A martyr to his own imperial vision, Bobur suffered all his life from a disease known as
gemoroi
. “That sounds like ‘hemorrhoids’ in Russian,” I remember thinking.
“Do you know what
gemoroi
is?” Dilorom asked.
“I’m not sure,” I said.
A sad smile hovered around the corners of her mouth. “Every one of us does two things. We do them every day in the bathroom . . .
Ey, Xudo
!” she called to the ceiling. “Hey, God! Forgive me for mentioning these words in front of respected Elif!” Dilorom went on to describe a certain affliction of the large intestine that caused great difficulties in one of the two things we do every day in the bathroom, involving swelling and pain and the passing of hard particles through the anus. In short, the Timurids, as passionate horsemen, suffered chronic hemorrhoids. Luckily, such was the refinement of their culture that they had a special grain that, when cooked with fat, water, and sugar, made a special porridge; when you ate it, you never had to defecate. “Oh, if I could taste it even once!” Dilorom exclaimed.

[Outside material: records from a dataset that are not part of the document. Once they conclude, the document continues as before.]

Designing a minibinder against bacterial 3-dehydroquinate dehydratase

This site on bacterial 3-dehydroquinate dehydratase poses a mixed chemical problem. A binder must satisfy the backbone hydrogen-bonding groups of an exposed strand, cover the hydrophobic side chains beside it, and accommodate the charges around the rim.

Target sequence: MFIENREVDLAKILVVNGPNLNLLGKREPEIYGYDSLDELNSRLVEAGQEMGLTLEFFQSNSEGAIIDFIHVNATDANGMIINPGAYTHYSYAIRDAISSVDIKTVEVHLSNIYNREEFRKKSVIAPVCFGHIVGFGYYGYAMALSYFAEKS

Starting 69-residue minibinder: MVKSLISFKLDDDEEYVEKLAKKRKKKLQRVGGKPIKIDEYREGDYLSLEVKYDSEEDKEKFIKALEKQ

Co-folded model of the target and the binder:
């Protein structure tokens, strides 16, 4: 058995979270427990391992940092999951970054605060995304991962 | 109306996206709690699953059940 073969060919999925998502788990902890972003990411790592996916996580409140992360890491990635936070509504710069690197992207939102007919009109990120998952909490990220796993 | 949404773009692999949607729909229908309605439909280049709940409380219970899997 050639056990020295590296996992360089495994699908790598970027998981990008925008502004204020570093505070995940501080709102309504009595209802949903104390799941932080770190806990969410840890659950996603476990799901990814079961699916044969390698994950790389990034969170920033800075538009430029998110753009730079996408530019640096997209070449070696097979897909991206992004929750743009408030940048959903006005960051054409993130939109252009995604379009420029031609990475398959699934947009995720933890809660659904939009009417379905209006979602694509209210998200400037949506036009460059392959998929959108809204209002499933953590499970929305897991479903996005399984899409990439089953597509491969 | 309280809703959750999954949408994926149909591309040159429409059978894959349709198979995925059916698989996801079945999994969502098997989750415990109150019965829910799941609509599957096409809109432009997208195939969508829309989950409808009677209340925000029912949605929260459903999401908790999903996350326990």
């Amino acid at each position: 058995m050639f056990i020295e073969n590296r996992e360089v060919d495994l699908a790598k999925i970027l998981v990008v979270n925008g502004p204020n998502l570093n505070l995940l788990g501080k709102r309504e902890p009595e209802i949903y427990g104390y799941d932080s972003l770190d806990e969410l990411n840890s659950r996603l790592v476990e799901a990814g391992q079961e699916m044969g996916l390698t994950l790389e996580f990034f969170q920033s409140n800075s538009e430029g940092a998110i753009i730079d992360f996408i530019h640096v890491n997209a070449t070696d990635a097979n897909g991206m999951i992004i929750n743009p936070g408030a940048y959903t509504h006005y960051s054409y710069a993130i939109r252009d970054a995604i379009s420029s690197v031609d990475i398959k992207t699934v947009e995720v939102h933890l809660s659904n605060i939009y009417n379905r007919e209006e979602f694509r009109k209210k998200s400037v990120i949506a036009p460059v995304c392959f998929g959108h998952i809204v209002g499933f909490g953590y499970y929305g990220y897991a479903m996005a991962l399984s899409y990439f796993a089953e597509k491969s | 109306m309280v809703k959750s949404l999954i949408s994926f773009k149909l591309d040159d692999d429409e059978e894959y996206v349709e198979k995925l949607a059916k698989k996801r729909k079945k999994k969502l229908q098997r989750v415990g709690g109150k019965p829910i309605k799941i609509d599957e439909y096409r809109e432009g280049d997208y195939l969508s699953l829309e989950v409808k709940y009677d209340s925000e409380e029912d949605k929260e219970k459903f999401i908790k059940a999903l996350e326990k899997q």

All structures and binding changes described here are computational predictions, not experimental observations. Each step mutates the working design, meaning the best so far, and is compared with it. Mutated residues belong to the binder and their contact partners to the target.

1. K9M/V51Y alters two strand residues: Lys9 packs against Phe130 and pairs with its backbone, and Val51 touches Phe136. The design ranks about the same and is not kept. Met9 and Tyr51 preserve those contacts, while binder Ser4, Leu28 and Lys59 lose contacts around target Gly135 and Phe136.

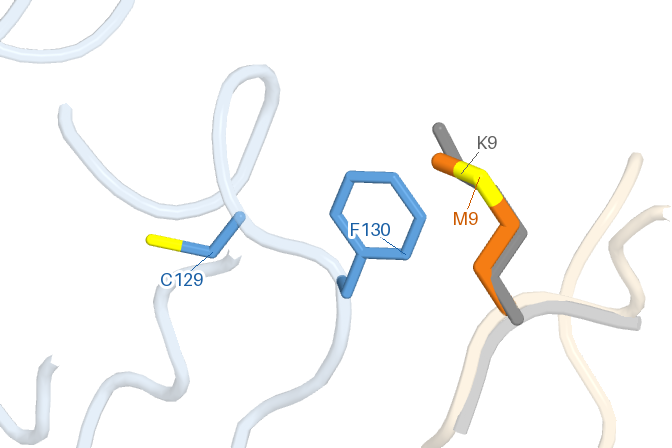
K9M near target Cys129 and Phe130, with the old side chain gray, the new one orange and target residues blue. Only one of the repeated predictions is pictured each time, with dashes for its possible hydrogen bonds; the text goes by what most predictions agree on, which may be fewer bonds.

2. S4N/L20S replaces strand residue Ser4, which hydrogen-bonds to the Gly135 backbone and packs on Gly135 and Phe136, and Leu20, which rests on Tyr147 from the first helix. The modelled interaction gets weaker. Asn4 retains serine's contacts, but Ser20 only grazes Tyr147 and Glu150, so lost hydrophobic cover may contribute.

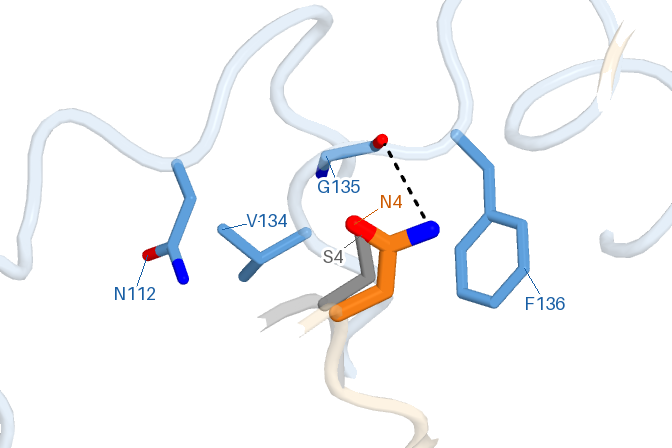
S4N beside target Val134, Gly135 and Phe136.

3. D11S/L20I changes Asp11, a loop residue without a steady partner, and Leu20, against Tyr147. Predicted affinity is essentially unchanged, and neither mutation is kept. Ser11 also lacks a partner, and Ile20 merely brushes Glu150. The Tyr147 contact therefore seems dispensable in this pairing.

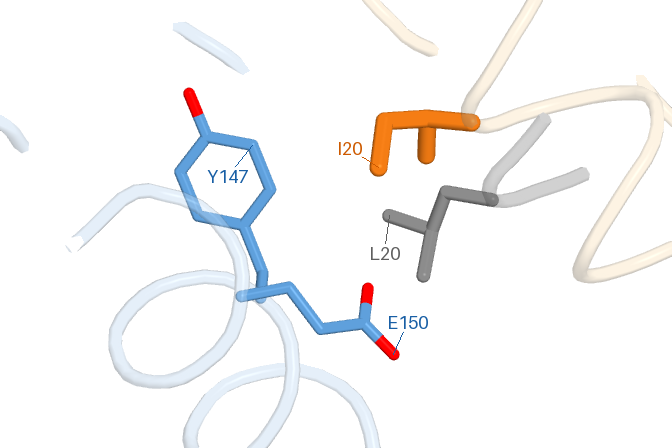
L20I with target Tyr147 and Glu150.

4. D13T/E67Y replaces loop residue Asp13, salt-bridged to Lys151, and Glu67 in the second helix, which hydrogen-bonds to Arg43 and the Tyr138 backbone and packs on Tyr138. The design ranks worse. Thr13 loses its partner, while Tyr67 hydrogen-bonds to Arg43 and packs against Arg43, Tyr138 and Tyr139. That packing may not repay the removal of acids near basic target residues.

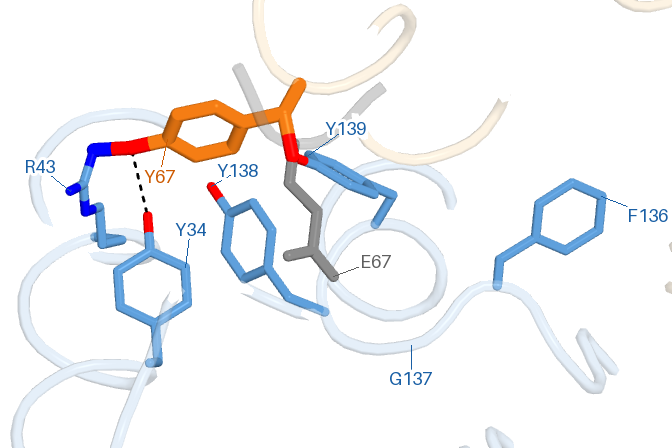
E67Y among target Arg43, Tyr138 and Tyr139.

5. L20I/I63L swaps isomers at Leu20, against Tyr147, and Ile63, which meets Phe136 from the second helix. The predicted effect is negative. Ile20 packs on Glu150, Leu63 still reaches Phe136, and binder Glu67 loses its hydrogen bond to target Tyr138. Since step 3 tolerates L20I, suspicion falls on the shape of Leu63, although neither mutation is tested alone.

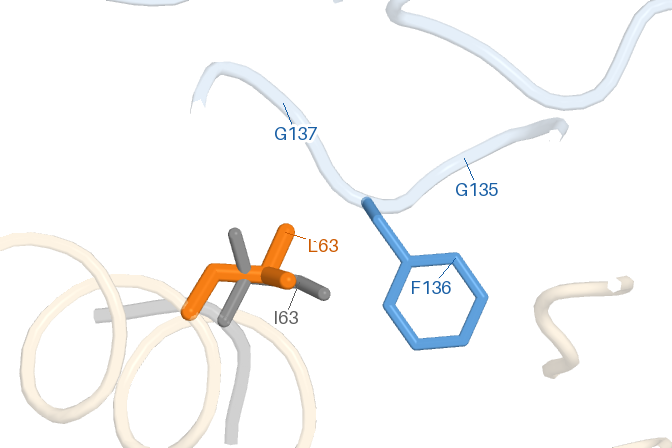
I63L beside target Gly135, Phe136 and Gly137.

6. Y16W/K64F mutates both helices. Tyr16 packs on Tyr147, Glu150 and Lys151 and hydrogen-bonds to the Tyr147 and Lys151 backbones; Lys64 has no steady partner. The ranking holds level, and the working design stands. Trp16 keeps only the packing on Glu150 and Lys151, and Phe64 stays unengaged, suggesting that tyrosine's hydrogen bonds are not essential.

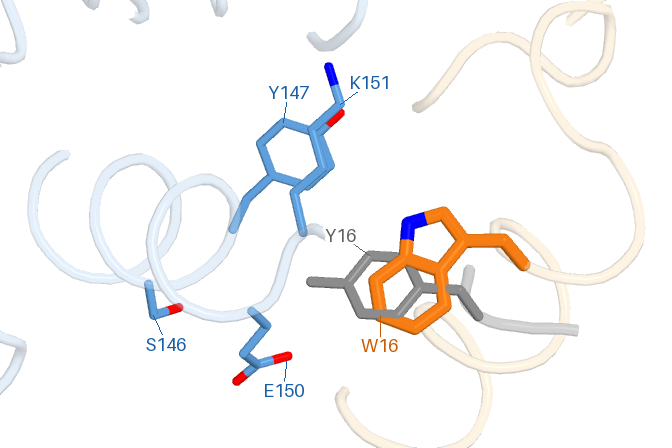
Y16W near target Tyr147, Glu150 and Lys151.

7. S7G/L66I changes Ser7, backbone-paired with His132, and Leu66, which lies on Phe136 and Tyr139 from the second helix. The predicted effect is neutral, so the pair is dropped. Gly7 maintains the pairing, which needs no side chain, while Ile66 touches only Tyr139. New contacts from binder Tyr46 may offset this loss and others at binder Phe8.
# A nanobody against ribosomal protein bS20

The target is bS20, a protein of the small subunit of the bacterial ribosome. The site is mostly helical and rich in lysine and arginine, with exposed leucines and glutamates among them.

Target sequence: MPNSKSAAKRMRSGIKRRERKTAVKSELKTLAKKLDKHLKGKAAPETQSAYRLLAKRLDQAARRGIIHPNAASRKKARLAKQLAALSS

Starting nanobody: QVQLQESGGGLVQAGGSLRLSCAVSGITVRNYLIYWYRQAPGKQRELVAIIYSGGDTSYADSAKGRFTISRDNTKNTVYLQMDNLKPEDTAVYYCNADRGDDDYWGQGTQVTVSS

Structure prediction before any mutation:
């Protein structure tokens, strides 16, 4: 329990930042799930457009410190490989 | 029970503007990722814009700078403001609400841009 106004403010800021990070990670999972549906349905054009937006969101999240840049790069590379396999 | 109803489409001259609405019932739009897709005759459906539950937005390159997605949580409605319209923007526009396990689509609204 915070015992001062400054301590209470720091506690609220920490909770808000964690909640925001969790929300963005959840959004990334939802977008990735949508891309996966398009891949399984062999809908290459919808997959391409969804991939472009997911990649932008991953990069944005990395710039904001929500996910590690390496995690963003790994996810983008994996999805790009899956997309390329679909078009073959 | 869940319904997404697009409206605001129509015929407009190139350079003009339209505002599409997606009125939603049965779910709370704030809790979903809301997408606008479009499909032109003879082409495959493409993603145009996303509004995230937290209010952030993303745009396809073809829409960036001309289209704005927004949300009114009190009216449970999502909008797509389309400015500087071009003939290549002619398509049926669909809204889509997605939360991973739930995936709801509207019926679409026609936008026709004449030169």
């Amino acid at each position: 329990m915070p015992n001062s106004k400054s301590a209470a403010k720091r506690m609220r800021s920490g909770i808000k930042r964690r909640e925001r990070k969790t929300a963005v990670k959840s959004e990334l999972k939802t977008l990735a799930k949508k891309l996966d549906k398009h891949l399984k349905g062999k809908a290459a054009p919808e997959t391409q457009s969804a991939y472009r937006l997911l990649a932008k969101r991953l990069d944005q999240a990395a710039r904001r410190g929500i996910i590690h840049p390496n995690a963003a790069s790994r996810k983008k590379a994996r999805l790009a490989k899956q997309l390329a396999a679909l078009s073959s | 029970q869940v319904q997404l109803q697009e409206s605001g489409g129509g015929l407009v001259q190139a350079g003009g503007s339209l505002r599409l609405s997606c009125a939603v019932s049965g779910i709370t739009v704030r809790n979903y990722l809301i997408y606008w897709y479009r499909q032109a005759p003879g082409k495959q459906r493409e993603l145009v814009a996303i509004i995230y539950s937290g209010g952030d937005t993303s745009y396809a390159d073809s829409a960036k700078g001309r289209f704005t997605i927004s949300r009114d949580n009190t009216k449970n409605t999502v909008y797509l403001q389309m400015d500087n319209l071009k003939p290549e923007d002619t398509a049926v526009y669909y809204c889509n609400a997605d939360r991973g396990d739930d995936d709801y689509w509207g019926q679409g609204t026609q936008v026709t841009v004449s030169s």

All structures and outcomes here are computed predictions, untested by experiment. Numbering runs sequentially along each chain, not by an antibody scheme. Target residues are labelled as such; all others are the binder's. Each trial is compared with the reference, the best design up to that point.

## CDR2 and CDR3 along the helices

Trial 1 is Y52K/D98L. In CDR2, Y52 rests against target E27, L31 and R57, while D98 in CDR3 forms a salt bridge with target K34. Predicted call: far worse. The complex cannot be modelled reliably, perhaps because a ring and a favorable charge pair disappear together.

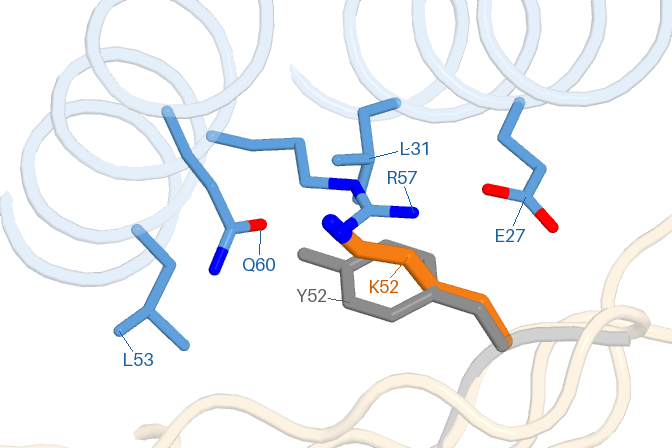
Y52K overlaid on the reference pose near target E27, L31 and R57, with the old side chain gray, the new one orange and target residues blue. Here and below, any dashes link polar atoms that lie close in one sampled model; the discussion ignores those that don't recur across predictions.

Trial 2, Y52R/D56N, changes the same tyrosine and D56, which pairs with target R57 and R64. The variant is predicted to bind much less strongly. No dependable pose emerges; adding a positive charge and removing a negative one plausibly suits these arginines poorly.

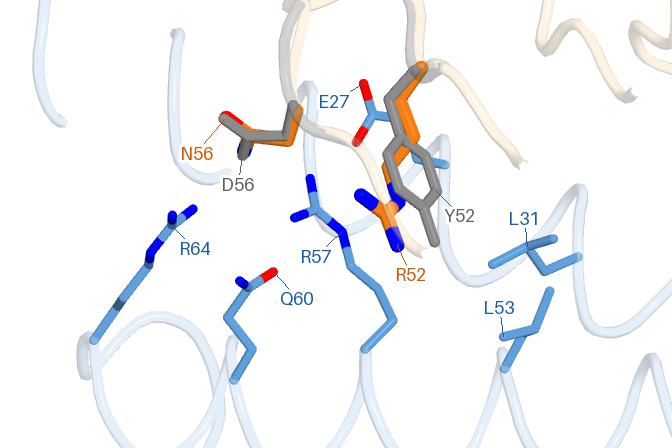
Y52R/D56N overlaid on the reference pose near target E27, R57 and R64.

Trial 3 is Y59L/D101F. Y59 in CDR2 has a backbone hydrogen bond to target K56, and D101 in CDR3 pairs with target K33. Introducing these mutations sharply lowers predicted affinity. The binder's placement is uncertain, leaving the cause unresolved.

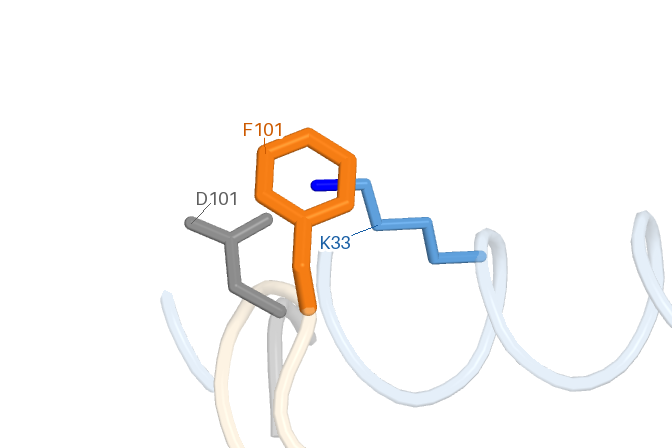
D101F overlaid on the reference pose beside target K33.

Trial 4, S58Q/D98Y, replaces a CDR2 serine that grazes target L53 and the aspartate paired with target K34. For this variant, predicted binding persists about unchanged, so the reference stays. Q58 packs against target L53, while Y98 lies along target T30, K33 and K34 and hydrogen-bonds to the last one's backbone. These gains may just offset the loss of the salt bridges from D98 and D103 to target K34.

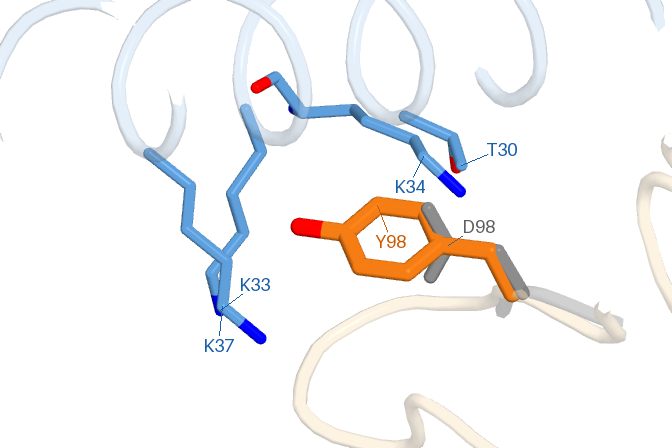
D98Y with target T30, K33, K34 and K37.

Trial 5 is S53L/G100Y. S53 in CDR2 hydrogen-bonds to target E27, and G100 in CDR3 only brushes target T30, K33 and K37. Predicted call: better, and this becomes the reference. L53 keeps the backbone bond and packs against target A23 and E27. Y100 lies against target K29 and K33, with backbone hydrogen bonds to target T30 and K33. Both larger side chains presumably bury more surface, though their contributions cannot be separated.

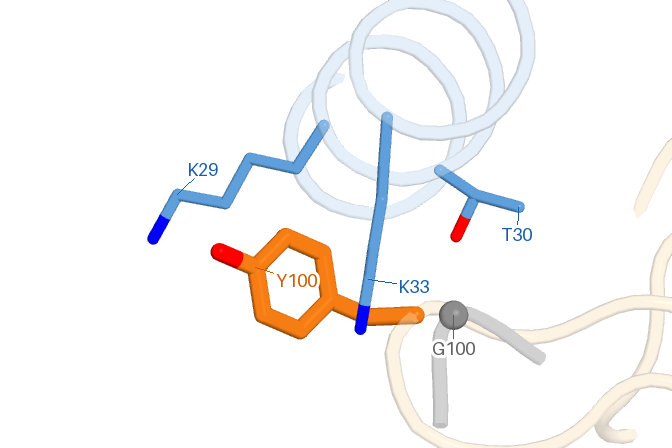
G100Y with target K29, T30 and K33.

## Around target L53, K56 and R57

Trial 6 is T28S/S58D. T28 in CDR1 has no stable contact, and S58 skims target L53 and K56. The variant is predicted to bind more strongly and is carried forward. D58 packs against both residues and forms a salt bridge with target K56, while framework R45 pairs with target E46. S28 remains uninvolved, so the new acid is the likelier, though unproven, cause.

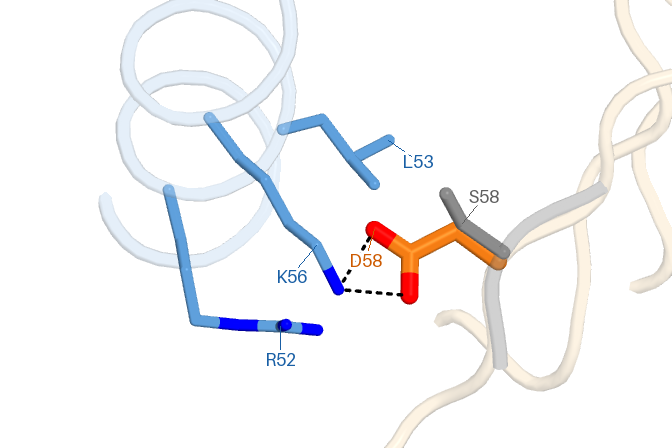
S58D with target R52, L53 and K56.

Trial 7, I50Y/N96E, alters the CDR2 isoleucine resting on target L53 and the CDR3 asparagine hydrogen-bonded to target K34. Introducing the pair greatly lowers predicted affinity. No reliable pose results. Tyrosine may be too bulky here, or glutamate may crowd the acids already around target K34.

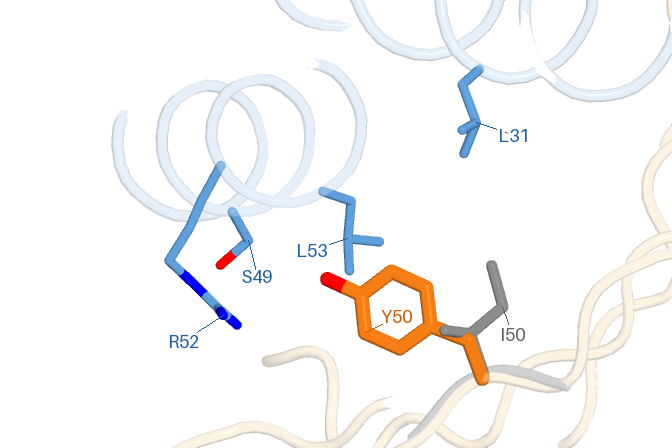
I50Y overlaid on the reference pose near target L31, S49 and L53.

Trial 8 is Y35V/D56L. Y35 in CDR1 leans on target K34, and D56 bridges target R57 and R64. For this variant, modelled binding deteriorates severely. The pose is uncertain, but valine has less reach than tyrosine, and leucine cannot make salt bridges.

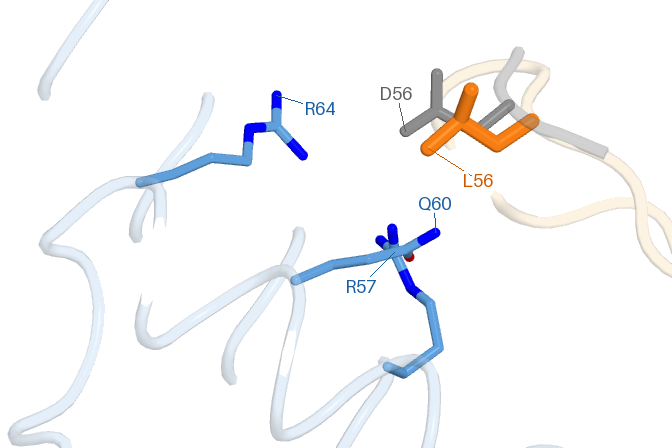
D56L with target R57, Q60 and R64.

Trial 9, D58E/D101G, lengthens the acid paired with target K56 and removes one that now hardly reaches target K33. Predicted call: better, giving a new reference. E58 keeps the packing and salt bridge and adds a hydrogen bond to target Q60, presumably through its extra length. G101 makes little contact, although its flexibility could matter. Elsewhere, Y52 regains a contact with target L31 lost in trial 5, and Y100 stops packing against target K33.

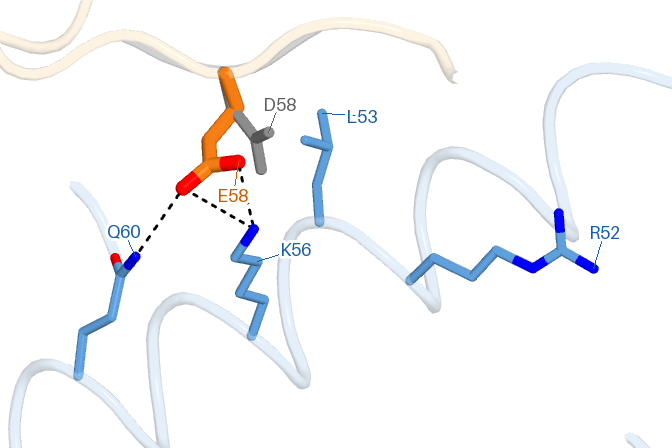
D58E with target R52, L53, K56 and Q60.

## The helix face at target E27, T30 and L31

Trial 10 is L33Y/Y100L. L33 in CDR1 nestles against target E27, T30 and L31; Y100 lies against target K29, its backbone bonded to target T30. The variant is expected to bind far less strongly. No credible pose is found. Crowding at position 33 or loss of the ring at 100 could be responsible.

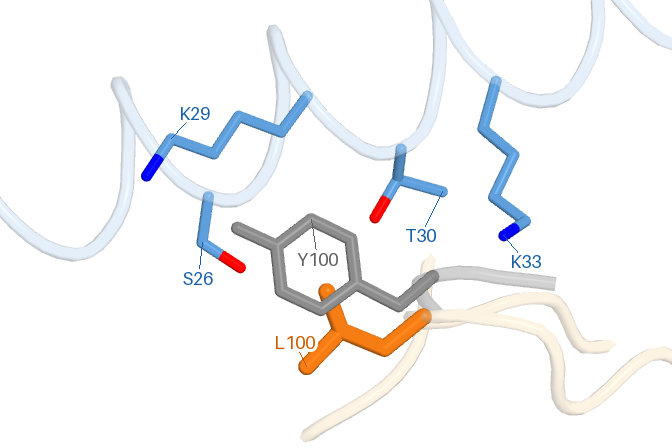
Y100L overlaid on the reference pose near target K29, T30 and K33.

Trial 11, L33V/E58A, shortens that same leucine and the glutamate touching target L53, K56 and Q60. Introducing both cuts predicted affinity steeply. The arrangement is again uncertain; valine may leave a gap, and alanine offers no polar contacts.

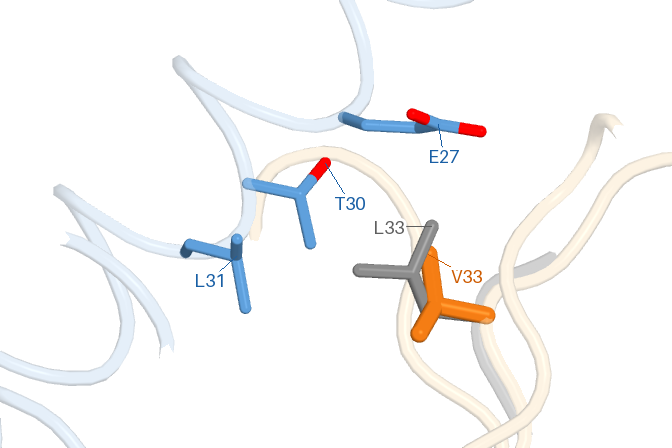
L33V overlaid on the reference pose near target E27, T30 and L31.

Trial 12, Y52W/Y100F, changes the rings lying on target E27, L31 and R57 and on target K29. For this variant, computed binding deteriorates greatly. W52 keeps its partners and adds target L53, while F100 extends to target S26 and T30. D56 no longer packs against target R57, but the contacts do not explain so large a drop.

Bobur, a lover of poetry, once wrote a letter to Alisher Navoi, who wrote back. Bobur wrote another letter. Then Navoi died. “How will one survive the next hour?” Bobur shouted. After Navoi’s death, a big black snake started thrashing violently. Bobur slit the snake open from mouth to tail. The snake died, and another snake came out. Bobur slit open the second snake, and out came a rat. While crossing
the Himalayas, Bobur dipped his head seventy times in a hole cut in the ice. Then he swam forty laps across the Ganges, despite the undertow, despite the snowdrifts piled higher than his head.
In India, Bobur and his ten thousand soldiers defeated one hundred thousand Indian soldiers and one thousand elephants. To defeat the elephants, they used nails. Nehru wrote about Bobur and liked him, even though he had killed so many Indians, and their elephants. Bobur seized all of northern India, but gallantly installed the rajah’s mother in a castle with servants. The mother bribed Bobur’s cook, so that every day Bobur ate poisoned bread. He got sick, and so did his son. Bobur prayed to God that he would die instead of his son.
“This was a marked contrast from Ivan the Terrible,” Dilorom observed.
Bobur outlived his son by three days. During this time, he ate only the purest birds, boiled for two hours into a soup. His hemorrhoids miraculously vanished, but then he died.